Although longitudinal studies are required in larger patient samples, the results of both studies indicate that ¹¹C-(R)-PK11195 PET could become an attractive method for detecting secondary damage after TBI and could serve as guide for evaluating interventions directed toward manipulating the inflammatory cascade.

In recent years, there have been great efforts to develop other selective radioligands for neuroinflammation in order to overcome the limitations of ¹¹C-(R)-PK11195 (Chauveau et al. 2011; Antunes et al. 2012). Among these limitations are the high level of nonspecific binding; the low signal to noise ratio, which renders quantification difficult; and the fact that it is labeled with ¹¹C, which limits its use to medical institutions that have a cyclotron.

Perfusion SPECT using ^99mTc-hexamethyl-propyleneamine oxime (HMPAO) or ^99mTc-ethylene cysteine dimer (ECD) has been extensively used in TBI. Reviews of this neuroimaging modality have appeared regularly in the last years (Davalos and Bennett 2002; Cihangiroglu et al. 2002; Belanger et al. 2007; Tikofsky 2010; Tong et al. 2011).

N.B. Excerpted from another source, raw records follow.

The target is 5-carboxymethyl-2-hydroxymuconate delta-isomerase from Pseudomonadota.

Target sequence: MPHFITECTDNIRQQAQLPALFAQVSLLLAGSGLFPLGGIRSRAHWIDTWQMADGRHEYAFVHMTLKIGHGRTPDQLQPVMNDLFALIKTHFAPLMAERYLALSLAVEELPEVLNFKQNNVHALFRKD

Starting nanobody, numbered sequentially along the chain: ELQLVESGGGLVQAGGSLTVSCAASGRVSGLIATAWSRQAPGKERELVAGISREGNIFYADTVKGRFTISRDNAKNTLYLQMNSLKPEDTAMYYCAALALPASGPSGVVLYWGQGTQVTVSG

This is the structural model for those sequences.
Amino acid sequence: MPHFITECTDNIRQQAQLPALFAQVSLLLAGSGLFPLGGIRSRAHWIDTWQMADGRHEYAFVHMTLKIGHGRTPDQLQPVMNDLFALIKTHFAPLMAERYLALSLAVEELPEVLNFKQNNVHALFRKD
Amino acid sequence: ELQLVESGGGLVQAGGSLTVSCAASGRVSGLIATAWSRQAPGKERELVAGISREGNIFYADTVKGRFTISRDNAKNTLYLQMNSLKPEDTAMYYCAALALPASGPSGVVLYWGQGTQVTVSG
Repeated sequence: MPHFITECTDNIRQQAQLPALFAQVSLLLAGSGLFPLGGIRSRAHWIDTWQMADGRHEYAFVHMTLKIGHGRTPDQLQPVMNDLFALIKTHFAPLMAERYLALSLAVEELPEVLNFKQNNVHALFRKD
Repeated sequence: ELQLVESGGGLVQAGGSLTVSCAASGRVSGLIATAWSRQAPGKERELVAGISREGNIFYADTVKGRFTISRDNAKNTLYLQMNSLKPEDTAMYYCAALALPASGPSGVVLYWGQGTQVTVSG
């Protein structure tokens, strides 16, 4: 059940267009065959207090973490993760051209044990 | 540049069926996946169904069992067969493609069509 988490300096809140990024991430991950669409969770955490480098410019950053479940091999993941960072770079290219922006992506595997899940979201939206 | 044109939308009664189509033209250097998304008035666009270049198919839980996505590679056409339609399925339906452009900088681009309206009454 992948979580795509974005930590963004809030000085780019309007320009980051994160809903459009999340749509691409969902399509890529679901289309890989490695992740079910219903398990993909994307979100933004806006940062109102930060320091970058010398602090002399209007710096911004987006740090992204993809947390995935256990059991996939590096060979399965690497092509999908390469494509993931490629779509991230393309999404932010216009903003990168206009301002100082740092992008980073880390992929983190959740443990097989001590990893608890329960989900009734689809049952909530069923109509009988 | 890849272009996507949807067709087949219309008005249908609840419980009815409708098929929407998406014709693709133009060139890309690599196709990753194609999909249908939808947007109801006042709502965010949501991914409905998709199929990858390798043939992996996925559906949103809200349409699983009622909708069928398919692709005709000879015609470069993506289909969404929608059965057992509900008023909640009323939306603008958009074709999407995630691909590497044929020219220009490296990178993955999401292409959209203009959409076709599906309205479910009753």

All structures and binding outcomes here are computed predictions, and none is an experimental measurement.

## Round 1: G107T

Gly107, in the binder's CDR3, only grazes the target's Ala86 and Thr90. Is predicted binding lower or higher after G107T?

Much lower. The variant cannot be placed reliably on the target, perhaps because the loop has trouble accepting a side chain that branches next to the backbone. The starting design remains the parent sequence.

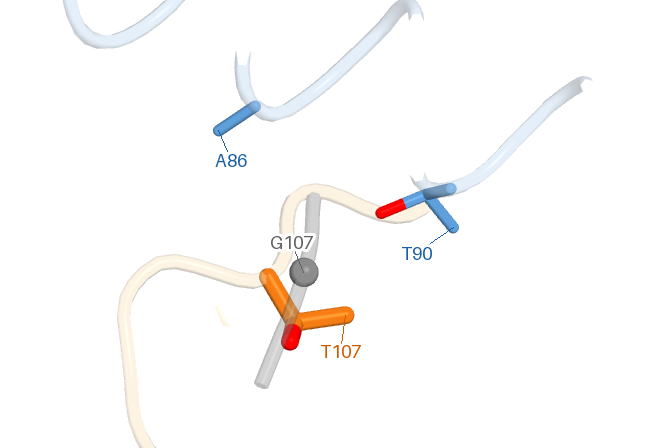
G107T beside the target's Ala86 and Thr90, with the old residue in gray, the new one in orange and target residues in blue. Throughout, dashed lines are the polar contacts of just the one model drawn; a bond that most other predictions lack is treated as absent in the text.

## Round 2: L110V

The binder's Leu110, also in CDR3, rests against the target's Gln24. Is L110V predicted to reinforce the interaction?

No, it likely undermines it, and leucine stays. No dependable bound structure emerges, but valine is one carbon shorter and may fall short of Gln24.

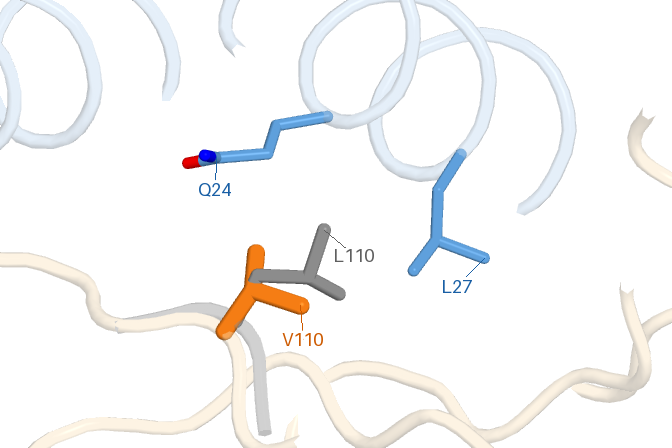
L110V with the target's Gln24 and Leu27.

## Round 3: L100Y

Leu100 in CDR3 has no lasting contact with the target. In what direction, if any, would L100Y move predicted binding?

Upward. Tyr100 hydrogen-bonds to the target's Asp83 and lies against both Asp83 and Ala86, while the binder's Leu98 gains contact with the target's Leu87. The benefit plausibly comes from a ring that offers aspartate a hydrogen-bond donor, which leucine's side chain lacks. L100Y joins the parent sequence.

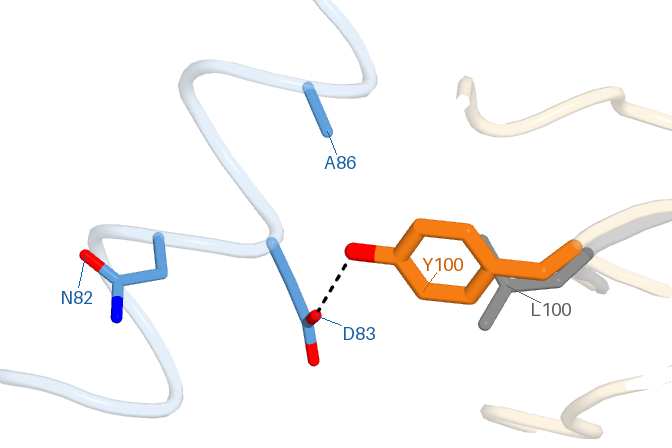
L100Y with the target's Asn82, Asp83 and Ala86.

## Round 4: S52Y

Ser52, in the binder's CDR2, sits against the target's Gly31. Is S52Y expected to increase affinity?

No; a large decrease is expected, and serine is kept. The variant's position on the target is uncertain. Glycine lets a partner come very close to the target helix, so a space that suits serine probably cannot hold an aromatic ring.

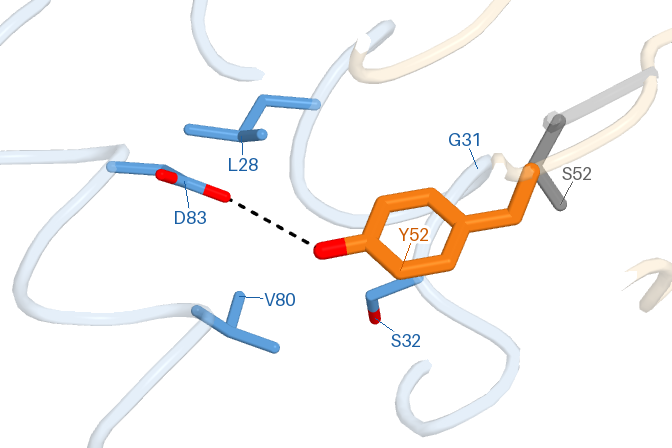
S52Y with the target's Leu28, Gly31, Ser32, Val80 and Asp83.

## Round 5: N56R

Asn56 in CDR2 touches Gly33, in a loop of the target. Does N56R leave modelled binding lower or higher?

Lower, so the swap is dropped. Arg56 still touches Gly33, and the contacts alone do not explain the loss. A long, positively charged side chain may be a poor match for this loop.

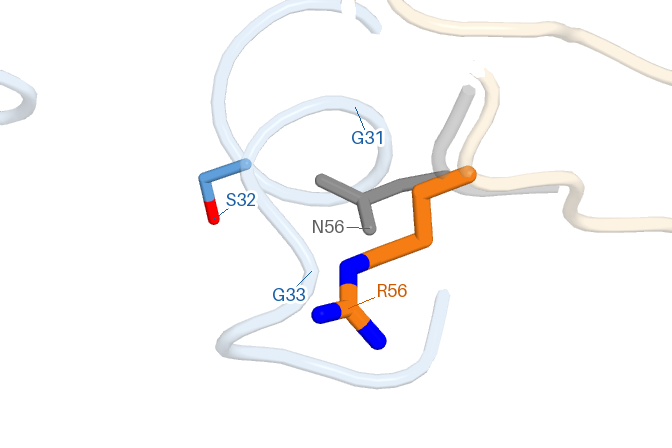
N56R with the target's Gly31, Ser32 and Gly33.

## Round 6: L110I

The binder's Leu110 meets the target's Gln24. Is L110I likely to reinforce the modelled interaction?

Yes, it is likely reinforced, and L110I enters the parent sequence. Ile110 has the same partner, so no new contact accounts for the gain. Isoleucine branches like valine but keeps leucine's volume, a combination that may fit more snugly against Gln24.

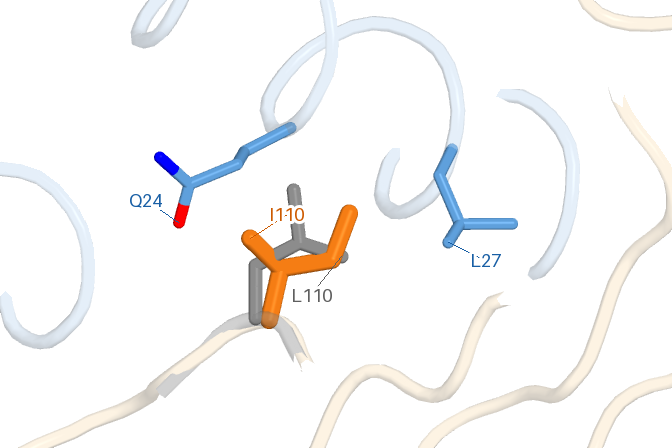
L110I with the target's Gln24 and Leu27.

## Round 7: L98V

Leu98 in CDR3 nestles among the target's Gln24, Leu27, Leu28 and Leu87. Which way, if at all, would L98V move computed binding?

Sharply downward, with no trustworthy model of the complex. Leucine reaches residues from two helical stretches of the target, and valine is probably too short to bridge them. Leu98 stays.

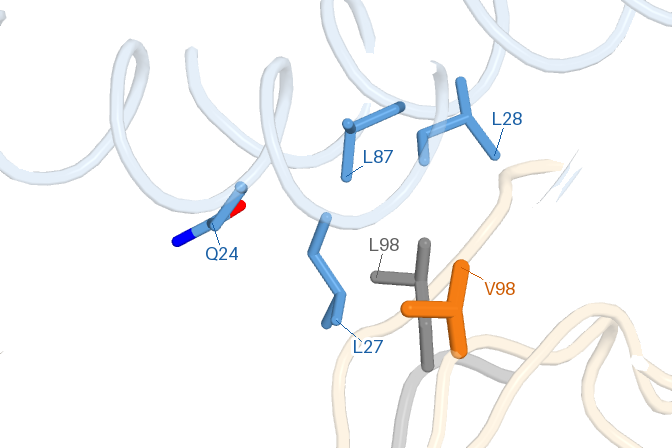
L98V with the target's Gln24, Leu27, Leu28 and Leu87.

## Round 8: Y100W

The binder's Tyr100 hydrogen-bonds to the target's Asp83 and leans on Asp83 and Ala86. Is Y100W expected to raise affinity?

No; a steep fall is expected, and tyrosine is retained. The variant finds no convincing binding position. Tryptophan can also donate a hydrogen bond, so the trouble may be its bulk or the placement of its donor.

These reviews coincide in pointing out that perfusion SPECT has high negative predictive value during the acute phase in mild TBI. They also agree that perfusion SPECT, like ¹⁸F-FDG PET, is more sensitive than CT for identifying abnormalities in TBI during the first hours, detecting them in very early stages, when CT (or MRI) scans may still be negative. Abnormalities detected by perfusion SPECT are more extensive than those observed by structural neuroimaging. A recent study shows that the combination of structural neuroimages, such as CT, with perfusion SPECT using ^99mTc-ECD is useful to determine the extent and severity of TBI lesions and tissue viability in core, edema, and perilesional tissue (Pifarré et al. 2011). Figure 45.4 shows CT and SPECT perfusion imaging of a patient with left frontal primarily brain trauma.

Furthermore, using SPECT it is possible to study cell-specific processes related to TBI pathophysiology. Studies combining ¹²³I-2-β-carbomethoxy-3-β-(4-iodophenyl) tropane (β-CIT) and ¹²³I-iodobenzamide (IBZM) found nigrostriatal dysfunction in TBI patients, although the striatum was structurally relatively preserved, suggesting these studies may be useful in the evaluation of therapies directed toward reducing parkinsonian symptoms in TBI patients (Donnemiller et al. 2000). Another very recent animal study used N′,N′-diethyl-6-chloro-(4′-[¹²³I]iodophenyl)imidazo [1,2-a]pyridine-3-acetamide (¹²³I-CLINDE) for the in vivo monitoring of neuroinflammation by SPECT (Mattner et al 2011). ¹²³I-CLINDE is a highly specific radioligand for TSPO. A recent perfusion SPECT activation study investigated cognitive fatigue mechanisms in patients with mild TBI (Hattori et al. 2009). In this study, it was possible to show that there is frontocerebellar dissociation in patients with mild TBI that may explain cognitive impairment and cognitive fatigue in the chronic phase.

Technological advances in SPECT detector systems, hybrid SPECT–CT, continuous development of new gamma-emitting radioligands, and the application of modern methods of image analysis make the SPECT technique a valid alternative for the study of TBI, both for clinical practice and for research. Nevertheless, like ¹⁸F-FDG PET, evidence-based imaging studies are required to demonstrate its incremental validity in TBI. The main advantage of SPECT is that it is much less costly and is still more widely available on a worldwide scale in comparison to PET.